> _EXERCISE PROMPT_: Beneath this instruction is a block of data; output from it exactly the lines that run from the one containing "## 2. Arg30Leu" through the one containing "Folding the sequences", inclusive.
(TASK INPUTS Opens)
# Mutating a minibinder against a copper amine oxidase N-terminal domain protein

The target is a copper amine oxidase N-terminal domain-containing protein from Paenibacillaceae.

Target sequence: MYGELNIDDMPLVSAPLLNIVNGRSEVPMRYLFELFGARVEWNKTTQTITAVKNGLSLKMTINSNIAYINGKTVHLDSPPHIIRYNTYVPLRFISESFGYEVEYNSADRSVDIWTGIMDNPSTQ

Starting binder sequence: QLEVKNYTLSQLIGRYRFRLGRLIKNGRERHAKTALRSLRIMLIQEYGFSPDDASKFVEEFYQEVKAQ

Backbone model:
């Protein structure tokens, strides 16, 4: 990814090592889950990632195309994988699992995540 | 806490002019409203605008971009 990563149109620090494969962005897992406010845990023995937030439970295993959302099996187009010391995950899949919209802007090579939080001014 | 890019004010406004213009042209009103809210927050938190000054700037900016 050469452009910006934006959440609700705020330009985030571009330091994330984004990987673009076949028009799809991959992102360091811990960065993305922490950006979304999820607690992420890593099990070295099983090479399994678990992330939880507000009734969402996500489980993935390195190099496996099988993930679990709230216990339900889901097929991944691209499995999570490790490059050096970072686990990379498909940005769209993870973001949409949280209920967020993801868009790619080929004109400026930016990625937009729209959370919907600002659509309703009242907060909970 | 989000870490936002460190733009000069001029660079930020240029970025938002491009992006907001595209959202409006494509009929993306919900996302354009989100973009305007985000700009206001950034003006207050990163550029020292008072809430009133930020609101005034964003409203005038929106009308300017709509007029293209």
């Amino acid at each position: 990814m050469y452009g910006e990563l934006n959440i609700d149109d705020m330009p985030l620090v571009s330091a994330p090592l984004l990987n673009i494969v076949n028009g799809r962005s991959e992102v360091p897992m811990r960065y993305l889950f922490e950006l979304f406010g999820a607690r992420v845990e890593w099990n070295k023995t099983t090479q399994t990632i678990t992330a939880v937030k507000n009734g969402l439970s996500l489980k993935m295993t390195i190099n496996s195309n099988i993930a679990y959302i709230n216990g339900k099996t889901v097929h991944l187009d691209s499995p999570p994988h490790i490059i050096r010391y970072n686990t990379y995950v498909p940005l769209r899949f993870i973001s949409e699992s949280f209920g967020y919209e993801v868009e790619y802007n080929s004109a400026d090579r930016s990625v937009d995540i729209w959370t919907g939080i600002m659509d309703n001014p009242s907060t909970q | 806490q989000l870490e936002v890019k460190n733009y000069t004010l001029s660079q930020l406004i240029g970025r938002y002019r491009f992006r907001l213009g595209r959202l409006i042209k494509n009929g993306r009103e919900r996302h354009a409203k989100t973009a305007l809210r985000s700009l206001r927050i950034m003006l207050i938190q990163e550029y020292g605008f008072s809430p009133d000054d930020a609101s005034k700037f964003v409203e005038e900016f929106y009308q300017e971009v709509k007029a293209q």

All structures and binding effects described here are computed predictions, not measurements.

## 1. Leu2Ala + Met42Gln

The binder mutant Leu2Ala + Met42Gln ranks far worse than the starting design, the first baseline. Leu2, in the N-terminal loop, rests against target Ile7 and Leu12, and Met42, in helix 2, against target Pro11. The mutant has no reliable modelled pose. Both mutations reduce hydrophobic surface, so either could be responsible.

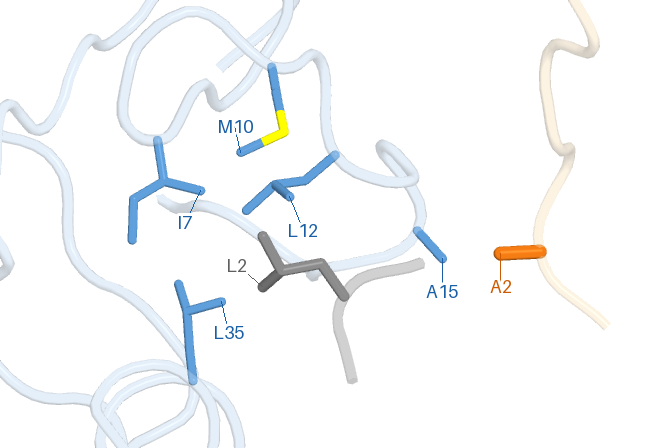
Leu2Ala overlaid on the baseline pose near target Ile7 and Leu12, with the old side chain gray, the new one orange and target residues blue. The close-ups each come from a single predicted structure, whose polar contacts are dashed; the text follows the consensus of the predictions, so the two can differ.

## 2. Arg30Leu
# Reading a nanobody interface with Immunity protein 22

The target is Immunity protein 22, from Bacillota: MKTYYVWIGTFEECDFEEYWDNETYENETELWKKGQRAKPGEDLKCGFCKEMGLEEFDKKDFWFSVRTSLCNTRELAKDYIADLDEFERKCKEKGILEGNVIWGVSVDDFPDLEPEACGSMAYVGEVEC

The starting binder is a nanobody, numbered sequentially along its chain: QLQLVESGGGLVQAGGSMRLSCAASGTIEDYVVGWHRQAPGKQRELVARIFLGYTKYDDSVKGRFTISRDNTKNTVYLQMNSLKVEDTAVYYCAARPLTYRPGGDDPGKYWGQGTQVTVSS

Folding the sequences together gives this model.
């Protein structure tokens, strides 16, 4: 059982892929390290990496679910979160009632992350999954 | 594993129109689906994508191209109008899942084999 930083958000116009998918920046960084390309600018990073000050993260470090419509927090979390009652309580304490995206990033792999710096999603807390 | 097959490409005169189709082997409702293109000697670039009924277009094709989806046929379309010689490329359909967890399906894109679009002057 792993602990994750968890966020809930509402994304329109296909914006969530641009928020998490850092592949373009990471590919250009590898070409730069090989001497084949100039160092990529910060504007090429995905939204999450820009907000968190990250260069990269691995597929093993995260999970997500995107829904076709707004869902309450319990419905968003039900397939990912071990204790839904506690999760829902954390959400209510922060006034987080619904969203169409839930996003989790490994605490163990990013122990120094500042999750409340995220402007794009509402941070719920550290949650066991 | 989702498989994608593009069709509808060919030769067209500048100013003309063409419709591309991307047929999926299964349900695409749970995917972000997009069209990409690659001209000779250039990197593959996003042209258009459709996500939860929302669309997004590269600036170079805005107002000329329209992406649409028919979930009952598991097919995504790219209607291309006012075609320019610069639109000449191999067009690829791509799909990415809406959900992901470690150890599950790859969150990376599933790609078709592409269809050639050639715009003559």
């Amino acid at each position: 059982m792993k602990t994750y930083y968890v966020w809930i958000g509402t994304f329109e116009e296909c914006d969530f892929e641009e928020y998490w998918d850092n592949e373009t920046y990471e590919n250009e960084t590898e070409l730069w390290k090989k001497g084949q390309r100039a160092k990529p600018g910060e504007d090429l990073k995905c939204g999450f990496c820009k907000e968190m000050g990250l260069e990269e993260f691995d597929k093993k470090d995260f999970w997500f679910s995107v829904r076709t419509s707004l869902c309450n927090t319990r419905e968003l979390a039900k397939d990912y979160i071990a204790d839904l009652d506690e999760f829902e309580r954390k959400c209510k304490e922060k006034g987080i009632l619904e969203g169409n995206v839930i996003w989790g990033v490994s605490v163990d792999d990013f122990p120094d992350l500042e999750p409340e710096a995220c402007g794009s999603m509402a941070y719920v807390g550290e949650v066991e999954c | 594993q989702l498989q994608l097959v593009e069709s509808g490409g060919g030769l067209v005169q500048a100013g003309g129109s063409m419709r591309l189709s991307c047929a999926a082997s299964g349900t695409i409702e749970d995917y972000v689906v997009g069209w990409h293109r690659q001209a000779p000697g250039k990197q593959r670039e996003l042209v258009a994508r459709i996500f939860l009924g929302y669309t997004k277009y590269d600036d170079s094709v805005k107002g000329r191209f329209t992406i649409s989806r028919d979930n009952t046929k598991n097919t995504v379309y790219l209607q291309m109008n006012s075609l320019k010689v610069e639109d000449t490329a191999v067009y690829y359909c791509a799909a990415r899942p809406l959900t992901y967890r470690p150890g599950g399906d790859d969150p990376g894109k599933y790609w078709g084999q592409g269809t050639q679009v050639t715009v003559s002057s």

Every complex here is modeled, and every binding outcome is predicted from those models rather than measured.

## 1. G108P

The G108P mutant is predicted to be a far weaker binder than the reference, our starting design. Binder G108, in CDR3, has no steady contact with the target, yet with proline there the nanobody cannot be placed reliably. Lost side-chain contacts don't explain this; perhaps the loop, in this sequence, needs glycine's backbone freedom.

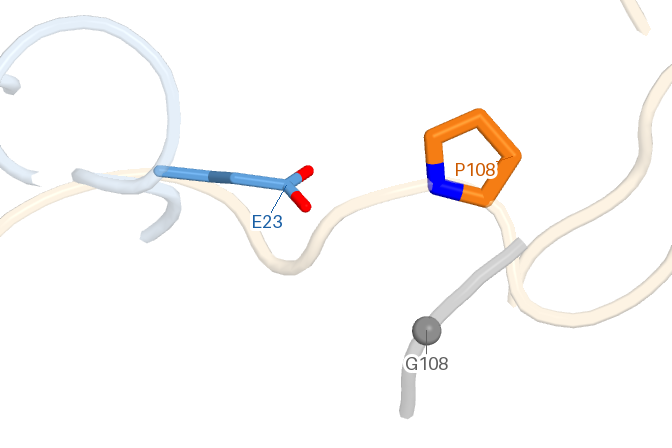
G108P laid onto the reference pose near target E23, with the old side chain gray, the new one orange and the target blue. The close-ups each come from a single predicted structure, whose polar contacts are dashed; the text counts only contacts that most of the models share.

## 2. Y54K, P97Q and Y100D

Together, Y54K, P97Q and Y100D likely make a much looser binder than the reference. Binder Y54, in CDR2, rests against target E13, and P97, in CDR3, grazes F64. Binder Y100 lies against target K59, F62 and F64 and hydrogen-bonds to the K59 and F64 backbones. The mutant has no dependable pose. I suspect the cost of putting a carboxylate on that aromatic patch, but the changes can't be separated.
(TASK INPUTS Closes)
> _TASK RESPONSE_:
## 2. Arg30Leu
# Reading a nanobody interface with Immunity protein 22

The target is Immunity protein 22, from Bacillota: MKTYYVWIGTFEECDFEEYWDNETYENETELWKKGQRAKPGEDLKCGFCKEMGLEEFDKKDFWFSVRTSLCNTRELAKDYIADLDEFERKCKEKGILEGNVIWGVSVDDFPDLEPEACGSMAYVGEVEC

The starting binder is a nanobody, numbered sequentially along its chain: QLQLVESGGGLVQAGGSMRLSCAASGTIEDYVVGWHRQAPGKQRELVARIFLGYTKYDDSVKGRFTISRDNTKNTVYLQMNSLKVEDTAVYYCAARPLTYRPGGDDPGKYWGQGTQVTVSS

Folding the sequences together gives this model.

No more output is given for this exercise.